Звучит все это логично, но неприятно.

— А не кажется ли вам, — отвечаю я, — что гораздо опаснее поселять во мне нездоровое любопытство?

— Отнюдь нет, — парирует он. — Вспомните свой контракт. Вы пришли сюда ради больших денег, однако вы не получите ни франка, как только начнете играть в следопыта. На вас донесет любой. Точно так же, столкнувшись с чьим-то чрезмерным любопытством или выходом из образа, вы обязаны донести это до нашего сведения. Это, кстати, еще одна ваша обязанность, которую я забыл упомянуть. Наши наблюдения не идеальны, и каждый человек оказывает нам посильную помощь.

«Этого мне еще не хватало, — с возмущением думаю я. — Слово-то какое мерзкое — „донести“». И, не пытаясь скрыть своих чувств, говорю:

— Но ведь таким образом вы создаете почти оруэлловское общество! Какую-то отвратительную общину, в которой все доносят друг на друга и никто никому не доверяет.

Тесье резко разворачивается ко мне. Его лицо, освещаемое идущим с экрана светом, выглядит особо жестко и властно.

— Молодой человек, давайте расставим точки над i. Мне абсолютно наплевать на то, каким уродливым будет это общество. Для меня оно — просто инструмент, с помощью которого я провожу свое исследование. И за те деньги, которые заплатят вам, вы тоже можете позволить себе наплевать на обществоведение. За несравнимо меньшую плату люди идут на гораздо большие неприятности.

Он отворачивается и, глядя на экран, безразлично спрашивает:

— У вас есть другие вопросы?

Я напряженно думаю. Есть в его объяснениях какая-то неувязка. Что-то показалось мне нелогичным в услышанном гладком рассказе. Но что? Двадцать пять лет продолжается этот спектакль. Четверть века сменяющиеся поколения актеров изображают перед камерами бессмертных людей, попутно следя друг за другом и донося о малейших отклонениях. Они не знают, для кого из них все происходящее не является представлением, и, как разведчики в тылу врага, не выходят из своего образа ни на секунду. Двадцать пять лет они… Стоп! Вот она, неувязка! Он что, меня совсем идиотом считает?

— Не могли бы вы объяснить, — саркастически осведомляюсь я, — как ваш засекреченный зритель оставался засекреченным лет эдак двадцать назад? Вы, разумеется, и тогда успешно скрывали его имя от всех окружающих.
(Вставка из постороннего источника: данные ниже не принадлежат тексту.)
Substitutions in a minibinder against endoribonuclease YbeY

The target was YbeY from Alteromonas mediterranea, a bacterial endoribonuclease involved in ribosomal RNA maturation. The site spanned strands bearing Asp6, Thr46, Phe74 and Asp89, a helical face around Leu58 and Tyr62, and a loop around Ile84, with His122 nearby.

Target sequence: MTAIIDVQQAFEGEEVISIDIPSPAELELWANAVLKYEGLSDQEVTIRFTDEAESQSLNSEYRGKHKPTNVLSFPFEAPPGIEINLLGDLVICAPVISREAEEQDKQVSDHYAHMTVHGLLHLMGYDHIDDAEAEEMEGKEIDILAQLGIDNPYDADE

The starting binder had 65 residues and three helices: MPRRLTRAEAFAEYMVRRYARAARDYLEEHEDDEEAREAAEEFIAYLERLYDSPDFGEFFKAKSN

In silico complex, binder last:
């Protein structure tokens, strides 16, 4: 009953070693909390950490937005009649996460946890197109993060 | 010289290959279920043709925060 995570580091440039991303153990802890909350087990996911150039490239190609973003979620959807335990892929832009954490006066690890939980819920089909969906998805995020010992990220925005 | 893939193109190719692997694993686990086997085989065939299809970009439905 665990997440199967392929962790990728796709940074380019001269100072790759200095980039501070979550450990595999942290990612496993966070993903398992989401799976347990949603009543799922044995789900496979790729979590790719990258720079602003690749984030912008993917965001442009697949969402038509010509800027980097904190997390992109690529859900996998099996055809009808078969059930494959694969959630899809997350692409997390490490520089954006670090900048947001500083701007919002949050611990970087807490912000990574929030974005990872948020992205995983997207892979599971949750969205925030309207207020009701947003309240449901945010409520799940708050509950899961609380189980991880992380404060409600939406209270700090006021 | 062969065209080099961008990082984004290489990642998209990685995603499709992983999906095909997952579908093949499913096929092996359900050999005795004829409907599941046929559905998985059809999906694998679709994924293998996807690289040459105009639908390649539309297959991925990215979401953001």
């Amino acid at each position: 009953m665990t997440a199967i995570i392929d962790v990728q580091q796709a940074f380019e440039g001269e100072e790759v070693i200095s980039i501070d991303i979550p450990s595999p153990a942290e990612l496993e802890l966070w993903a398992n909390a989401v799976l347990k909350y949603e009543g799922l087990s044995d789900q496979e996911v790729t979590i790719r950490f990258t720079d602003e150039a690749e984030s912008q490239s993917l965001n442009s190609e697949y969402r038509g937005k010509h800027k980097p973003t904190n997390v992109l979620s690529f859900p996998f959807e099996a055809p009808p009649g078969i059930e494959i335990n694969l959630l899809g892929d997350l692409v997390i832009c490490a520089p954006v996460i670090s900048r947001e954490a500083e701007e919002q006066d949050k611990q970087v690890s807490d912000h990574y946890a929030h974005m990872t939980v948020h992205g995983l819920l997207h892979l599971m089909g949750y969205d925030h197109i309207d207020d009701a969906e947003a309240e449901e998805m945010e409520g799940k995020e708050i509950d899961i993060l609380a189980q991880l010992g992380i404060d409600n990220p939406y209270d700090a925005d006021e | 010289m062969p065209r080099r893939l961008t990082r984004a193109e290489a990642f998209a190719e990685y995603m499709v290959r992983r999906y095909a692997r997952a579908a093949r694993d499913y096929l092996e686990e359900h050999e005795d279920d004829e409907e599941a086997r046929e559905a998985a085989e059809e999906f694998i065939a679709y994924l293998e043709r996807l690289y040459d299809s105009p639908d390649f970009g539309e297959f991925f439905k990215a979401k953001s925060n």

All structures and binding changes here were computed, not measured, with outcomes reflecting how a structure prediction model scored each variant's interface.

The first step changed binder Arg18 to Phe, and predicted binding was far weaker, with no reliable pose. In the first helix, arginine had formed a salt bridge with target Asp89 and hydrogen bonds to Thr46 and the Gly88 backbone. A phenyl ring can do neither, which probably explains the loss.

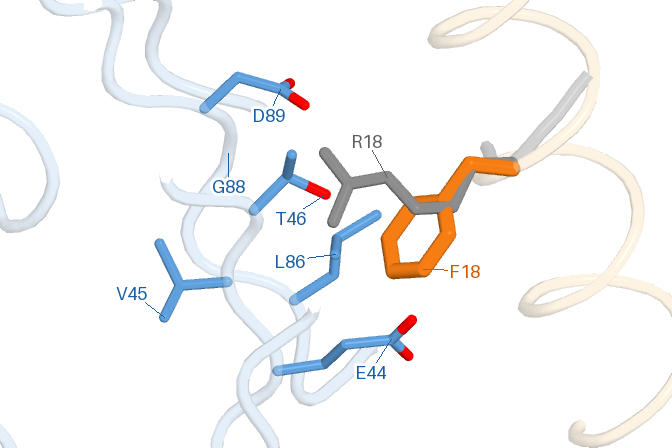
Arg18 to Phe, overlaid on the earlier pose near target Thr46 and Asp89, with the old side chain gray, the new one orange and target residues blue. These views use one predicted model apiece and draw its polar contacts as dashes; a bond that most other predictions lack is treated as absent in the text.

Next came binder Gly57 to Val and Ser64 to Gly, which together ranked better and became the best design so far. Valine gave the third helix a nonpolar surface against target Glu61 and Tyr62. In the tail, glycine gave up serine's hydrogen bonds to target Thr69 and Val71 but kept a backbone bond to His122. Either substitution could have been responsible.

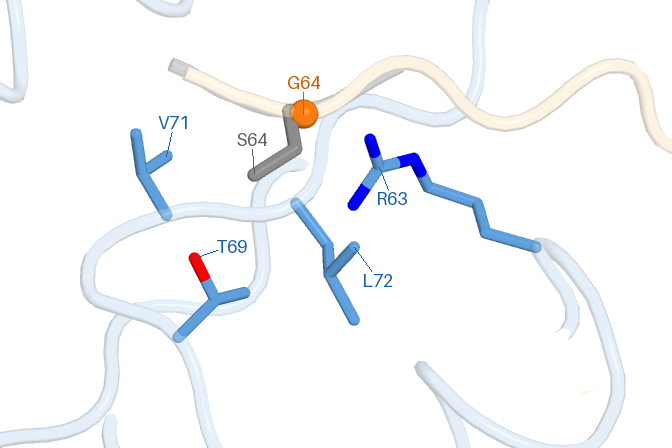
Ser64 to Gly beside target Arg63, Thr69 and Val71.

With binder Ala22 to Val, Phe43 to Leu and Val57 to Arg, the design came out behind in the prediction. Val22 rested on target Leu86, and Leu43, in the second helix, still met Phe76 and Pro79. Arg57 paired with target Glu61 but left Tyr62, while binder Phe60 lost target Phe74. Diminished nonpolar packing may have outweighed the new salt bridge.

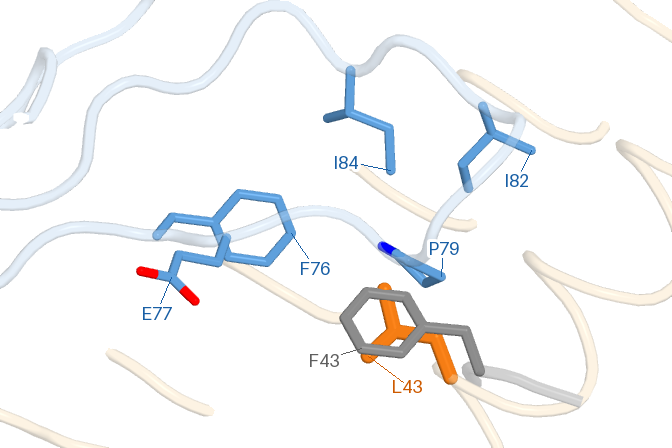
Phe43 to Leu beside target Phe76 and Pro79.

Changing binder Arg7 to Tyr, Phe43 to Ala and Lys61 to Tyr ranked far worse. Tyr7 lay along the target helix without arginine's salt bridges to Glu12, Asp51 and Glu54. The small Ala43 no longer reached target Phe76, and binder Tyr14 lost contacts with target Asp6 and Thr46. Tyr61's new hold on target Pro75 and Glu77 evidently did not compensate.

Но вместо того чтобы отдать должное моей догадливости, Тесье холодно отвечает:

— Я не говорил вам, что личность этого человек была тайной на протяжении всего эксперимента. Разумеется, до определенного возраста он был известен всем актерам. Приходилось идти на риск, но у нас не было другого выхода. Мы давно хотели скрывать его, но это стало возможным только в прошлом году. Небольшой инцидент, происшедший несколько лет назад, лишь убедил нас в необходимости такой секретности. Всем актерам, приходившим в течение последнего года, не сообщалось, кто является подопытным, или, как вы выразились, зрителем. Ваша группа должна заменить последних людей, которым известен этот человек.